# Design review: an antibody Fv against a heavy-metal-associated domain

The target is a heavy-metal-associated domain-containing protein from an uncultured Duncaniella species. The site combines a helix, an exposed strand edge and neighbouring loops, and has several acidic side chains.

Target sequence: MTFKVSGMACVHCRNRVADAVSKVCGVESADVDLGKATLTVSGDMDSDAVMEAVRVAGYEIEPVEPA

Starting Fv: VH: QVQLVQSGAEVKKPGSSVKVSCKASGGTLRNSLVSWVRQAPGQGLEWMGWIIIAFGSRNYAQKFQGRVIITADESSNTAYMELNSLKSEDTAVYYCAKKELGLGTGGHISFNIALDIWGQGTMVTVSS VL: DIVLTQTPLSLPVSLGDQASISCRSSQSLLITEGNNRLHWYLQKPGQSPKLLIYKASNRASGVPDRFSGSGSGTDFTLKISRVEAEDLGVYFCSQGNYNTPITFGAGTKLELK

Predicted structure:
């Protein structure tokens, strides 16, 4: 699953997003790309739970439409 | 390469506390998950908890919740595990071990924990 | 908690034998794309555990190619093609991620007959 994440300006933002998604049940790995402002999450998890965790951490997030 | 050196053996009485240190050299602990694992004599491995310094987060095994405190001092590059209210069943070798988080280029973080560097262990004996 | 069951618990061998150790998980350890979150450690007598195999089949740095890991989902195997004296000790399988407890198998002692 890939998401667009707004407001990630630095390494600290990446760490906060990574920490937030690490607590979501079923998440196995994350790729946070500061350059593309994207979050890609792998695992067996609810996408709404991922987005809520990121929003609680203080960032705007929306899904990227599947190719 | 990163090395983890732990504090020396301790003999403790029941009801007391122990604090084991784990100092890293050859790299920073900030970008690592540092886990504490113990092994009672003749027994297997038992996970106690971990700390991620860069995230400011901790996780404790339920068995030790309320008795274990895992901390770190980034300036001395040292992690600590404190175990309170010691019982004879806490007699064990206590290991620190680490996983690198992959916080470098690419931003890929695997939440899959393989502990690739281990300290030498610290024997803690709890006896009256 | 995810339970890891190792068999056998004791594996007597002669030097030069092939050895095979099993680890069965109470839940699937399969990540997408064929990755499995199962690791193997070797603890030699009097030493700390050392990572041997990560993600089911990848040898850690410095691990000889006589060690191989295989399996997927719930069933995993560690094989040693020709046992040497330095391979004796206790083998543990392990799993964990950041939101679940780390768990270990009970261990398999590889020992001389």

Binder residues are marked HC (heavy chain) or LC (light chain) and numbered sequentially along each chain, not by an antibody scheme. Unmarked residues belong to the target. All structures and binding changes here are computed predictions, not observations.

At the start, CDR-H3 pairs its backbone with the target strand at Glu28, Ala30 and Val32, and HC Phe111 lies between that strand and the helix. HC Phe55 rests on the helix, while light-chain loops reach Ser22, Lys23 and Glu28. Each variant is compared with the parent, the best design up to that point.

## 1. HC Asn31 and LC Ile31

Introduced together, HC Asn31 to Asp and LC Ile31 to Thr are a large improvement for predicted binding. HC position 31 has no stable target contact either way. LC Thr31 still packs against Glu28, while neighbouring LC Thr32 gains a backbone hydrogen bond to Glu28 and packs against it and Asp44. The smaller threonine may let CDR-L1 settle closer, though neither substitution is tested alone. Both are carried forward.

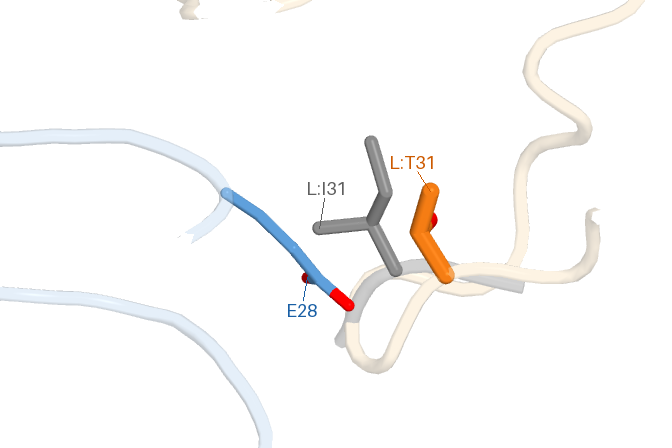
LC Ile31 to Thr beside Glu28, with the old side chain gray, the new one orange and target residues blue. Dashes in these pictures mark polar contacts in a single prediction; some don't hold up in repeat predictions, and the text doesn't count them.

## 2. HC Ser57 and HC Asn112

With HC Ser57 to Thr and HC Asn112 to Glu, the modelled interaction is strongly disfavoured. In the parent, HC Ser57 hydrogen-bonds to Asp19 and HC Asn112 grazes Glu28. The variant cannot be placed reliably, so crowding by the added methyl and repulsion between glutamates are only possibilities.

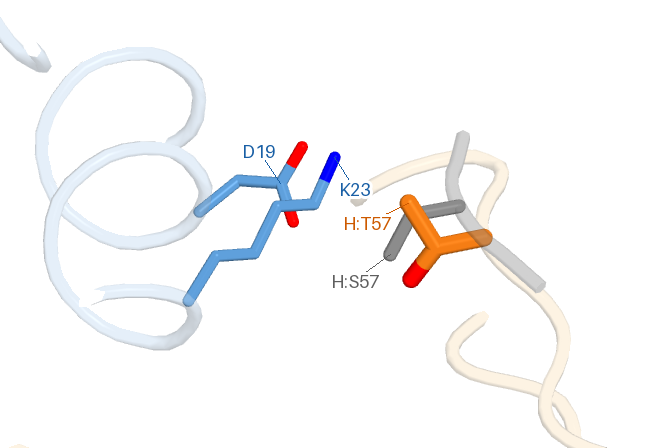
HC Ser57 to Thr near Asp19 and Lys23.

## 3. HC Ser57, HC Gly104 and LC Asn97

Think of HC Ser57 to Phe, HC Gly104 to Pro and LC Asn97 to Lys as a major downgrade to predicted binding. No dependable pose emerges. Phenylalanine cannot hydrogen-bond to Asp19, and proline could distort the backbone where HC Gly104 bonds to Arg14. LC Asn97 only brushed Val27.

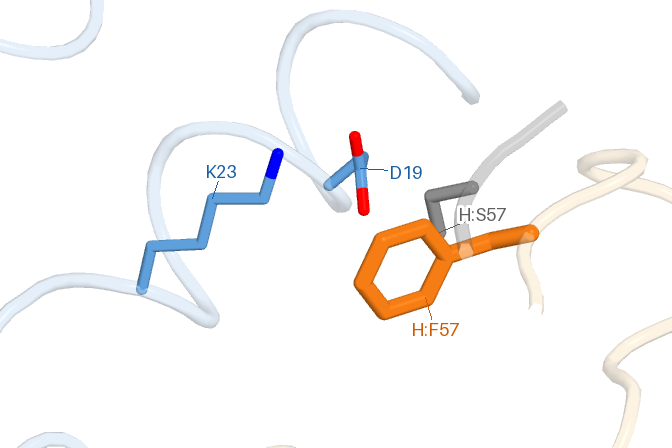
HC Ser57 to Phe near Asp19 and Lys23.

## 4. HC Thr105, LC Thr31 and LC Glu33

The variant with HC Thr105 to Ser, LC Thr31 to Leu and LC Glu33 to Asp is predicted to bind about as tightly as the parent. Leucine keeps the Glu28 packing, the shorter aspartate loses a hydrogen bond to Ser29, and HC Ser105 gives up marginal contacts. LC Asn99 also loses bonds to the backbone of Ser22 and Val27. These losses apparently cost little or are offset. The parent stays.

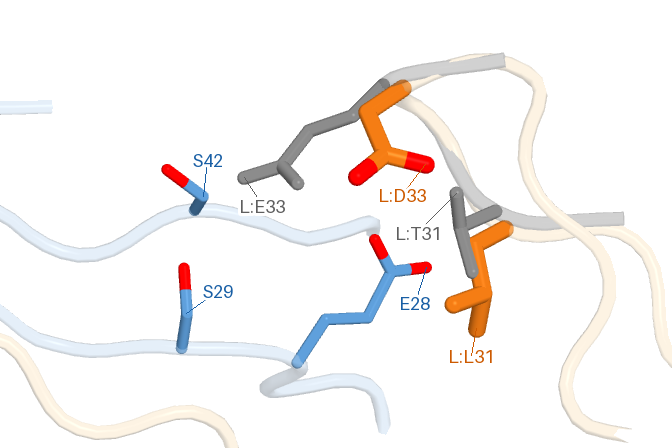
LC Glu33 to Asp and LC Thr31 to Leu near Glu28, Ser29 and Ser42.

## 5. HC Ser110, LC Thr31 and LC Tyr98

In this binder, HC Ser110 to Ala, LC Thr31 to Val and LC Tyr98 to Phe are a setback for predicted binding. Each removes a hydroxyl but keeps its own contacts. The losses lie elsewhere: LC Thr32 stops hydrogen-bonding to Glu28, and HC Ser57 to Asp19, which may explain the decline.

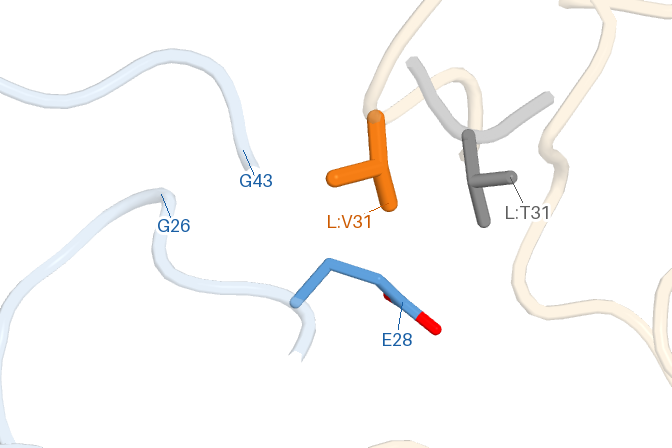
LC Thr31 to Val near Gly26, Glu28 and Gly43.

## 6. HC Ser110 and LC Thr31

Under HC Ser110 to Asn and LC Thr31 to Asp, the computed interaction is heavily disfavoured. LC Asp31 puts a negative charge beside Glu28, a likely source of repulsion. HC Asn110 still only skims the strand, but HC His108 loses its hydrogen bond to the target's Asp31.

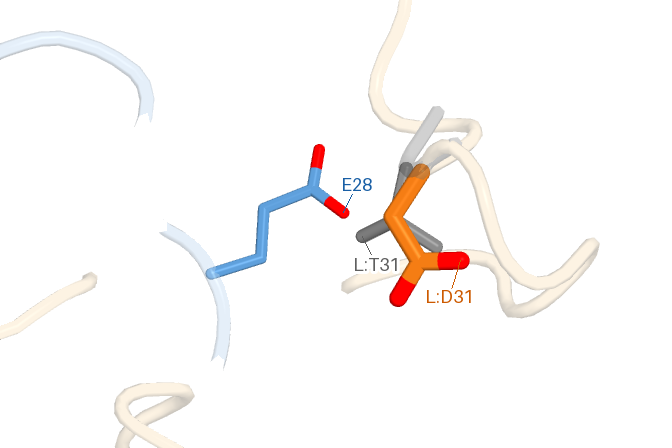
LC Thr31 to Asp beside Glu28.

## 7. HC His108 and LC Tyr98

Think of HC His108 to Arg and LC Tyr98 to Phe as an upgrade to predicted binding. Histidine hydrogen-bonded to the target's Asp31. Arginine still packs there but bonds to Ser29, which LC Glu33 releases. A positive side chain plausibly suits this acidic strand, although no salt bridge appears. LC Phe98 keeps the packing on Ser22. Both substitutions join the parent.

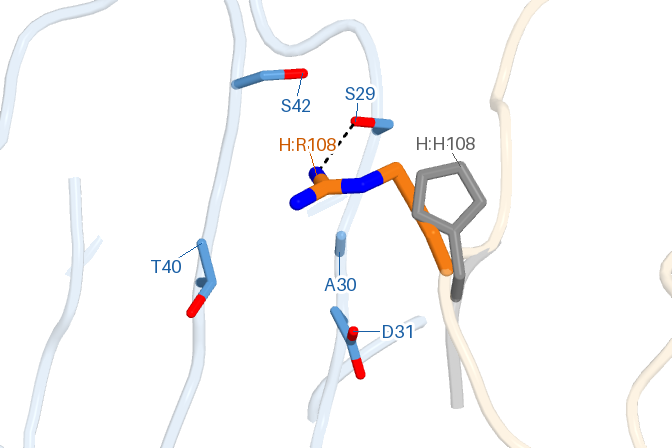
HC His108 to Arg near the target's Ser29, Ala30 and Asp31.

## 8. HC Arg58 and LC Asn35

#####

## Exercise details
Lines wanted from the entries above: the one with "## 2. HC Ser57 and HC Asn112", the one with "## 7. HC His108 and LC Tyr98", and all lines between. Please copy them exactly, without the pictures and without anything else.

## Output of the exercise
## 2. HC Ser57 and HC Asn112

With HC Ser57 to Thr and HC Asn112 to Glu, the modelled interaction is strongly disfavoured. In the parent, HC Ser57 hydrogen-bonds to Asp19 and HC Asn112 grazes Glu28. The variant cannot be placed reliably, so crowding by the added methyl and repulsion between glutamates are only possibilities.

HC Ser57 to Thr near Asp19 and Lys23.

## 3. HC Ser57, HC Gly104 and LC Asn97

Think of HC Ser57 to Phe, HC Gly104 to Pro and LC Asn97 to Lys as a major downgrade to predicted binding. No dependable pose emerges. Phenylalanine cannot hydrogen-bond to Asp19, and proline could distort the backbone where HC Gly104 bonds to Arg14. LC Asn97 only brushed Val27.

HC Ser57 to Phe near Asp19 and Lys23.

## 4. HC Thr105, LC Thr31 and LC Glu33

The variant with HC Thr105 to Ser, LC Thr31 to Leu and LC Glu33 to Asp is predicted to bind about as tightly as the parent. Leucine keeps the Glu28 packing, the shorter aspartate loses a hydrogen bond to Ser29, and HC Ser105 gives up marginal contacts. LC Asn99 also loses bonds to the backbone of Ser22 and Val27. These losses apparently cost little or are offset. The parent stays.

LC Glu33 to Asp and LC Thr31 to Leu near Glu28, Ser29 and Ser42.

## 5. HC Ser110, LC Thr31 and LC Tyr98

In this binder, HC Ser110 to Ala, LC Thr31 to Val and LC Tyr98 to Phe are a setback for predicted binding. Each removes a hydroxyl but keeps its own contacts. The losses lie elsewhere: LC Thr32 stops hydrogen-bonding to Glu28, and HC Ser57 to Asp19, which may explain the decline.

LC Thr31 to Val near Gly26, Glu28 and Gly43.

## 6. HC Ser110 and LC Thr31

Under HC Ser110 to Asn and LC Thr31 to Asp, the computed interaction is heavily disfavoured. LC Asp31 puts a negative charge beside Glu28, a likely source of repulsion. HC Asn110 still only skims the strand, but HC His108 loses its hydrogen bond to the target's Asp31.

LC Thr31 to Asp beside Glu28.

## 7. HC His108 and LC Tyr98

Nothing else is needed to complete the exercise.